The melon/cowpea intercropping system can be a specific and efficient cropping pattern in a horticultural field. Intercropping systems contribute to the optimization of land use, fostering sustainable and efficient agriculture. This study entails a first-year comparative intercropping assay using cowpea (Vigna unguiculata) and melon (Cucumis melo) under organic management with different patterns and 30% less organic fertilization than usual in monocrops. We determined the soil nutrients, physicochemical properties, enzyme activities and microbes by high-throughput sequencing. We found that the intercropping system changed the bacterial community structure independently of the intercropping pattern. The bacterial community was characterized by a higher abundance of the phyla Proteobacteria and Bacteroidetes phyla and of the genus Pseudomonas, which are related to nutrient cycling, and by greater amounts of other beneficial microorganisms like Bacillus, Streptomyces and Sphingomonas. The intercropped systems significantly boosted the total nitrogen, available phosphorus and total organic carbon levels in addition to the melon yield. They also enhanced the acid phosphatase and β-glucosidase activity compared to the melon monocrop. Results from this study suggest that melon/cowpea intercropping, starting from the first year, not only provides a stable supply of food and income due to the diversified cropping systems, but is also beneficial for the soil microbial community and environment.

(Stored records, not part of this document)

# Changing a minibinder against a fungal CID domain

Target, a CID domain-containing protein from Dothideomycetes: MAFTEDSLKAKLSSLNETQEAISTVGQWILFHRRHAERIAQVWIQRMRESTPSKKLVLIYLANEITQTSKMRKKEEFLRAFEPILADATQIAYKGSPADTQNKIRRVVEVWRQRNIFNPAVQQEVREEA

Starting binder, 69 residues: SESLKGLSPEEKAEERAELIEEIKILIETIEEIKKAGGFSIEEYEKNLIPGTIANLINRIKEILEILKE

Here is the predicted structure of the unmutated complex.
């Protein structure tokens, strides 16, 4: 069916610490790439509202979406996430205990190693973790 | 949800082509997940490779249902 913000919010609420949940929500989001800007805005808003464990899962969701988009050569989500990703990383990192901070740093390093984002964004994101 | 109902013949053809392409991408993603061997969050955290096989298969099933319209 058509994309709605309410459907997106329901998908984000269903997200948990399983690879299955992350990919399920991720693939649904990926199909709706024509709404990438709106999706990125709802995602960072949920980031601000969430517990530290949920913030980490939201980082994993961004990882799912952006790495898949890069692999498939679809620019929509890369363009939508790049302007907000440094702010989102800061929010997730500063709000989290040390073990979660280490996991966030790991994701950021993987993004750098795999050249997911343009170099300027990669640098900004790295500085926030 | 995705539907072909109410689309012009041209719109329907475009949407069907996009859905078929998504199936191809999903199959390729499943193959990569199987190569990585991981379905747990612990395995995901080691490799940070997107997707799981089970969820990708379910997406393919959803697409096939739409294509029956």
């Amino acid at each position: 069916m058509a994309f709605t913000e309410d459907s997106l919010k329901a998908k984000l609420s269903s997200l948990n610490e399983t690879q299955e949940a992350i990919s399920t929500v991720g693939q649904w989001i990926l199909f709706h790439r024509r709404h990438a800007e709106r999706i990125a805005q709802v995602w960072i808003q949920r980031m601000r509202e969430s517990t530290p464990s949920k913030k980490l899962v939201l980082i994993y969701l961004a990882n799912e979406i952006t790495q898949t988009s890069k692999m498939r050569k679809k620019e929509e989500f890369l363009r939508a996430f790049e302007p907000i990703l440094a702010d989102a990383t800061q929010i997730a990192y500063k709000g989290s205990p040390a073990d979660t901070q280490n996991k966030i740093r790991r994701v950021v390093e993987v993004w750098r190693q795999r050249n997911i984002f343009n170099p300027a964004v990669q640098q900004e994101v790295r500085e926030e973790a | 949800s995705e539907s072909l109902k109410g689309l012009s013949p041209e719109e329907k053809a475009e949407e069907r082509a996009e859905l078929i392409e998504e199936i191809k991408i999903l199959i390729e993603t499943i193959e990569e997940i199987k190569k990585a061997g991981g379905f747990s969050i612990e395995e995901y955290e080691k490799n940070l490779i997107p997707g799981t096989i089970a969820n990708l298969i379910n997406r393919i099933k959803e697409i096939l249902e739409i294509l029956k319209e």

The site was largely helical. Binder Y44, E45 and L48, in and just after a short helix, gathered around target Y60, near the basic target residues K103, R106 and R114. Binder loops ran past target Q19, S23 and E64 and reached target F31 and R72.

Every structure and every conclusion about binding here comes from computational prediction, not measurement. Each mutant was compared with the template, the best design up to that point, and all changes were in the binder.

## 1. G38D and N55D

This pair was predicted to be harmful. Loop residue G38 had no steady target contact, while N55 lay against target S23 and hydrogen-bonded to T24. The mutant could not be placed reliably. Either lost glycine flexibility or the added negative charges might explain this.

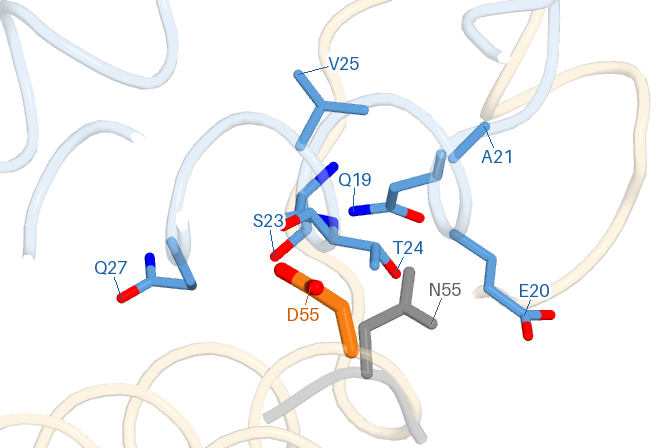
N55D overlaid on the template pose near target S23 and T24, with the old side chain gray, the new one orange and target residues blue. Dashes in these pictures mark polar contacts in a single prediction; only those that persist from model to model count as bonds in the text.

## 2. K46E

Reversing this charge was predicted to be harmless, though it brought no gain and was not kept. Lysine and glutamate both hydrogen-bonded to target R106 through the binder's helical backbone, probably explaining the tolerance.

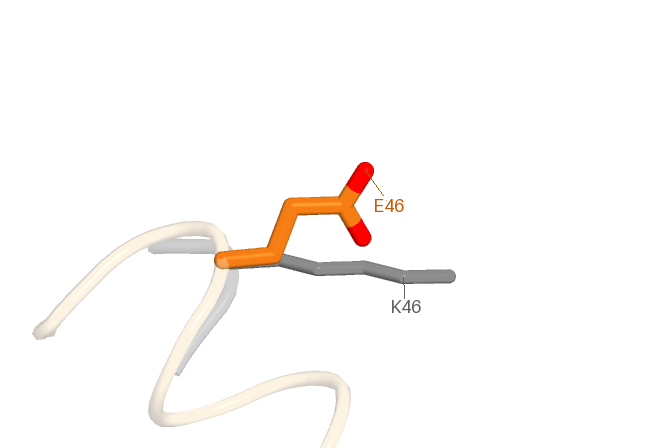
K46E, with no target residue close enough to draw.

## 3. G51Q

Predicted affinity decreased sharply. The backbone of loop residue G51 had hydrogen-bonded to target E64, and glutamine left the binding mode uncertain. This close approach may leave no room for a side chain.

甜瓜/豇豆间作系统可以是园艺领域中特定且高效的种植模式。间作系统有助于优化土地利用，促进可持续和高效农业。这项研究需要使用豇豆 ( Vigna unguiculata ) 和甜瓜 ( Cucumis melo )进行第一年的比较间作试验。) 采用不同模式的有机管理，有机施肥量比单一作物中的平时少 30%。我们通过高通量测序确定了土壤养分、理化性质、酶活性和微生物。我们发现间作系统独立于间作模式改变了细菌群落结构。细菌群落的特征是与营养循环有关的变形杆菌门和拟杆菌门和假单胞菌属的丰度较高，以及芽孢杆菌属、链霉菌属和鞘氨醇单胞菌等其他有益微生物的数量更多. 除了甜瓜产量外，间作系统还显着提高了总氮、有效磷和总有机碳水平。与甜瓜单一作物相比，它们还增强了酸性磷酸酶和 β-葡萄糖苷酶的活性。这项研究的结果表明，从第一年开始，甜瓜/豇豆间作不仅由于多样化的种植系统提供了稳定的食物和收入供应，而且对土壤微生物群落和环境也有好处。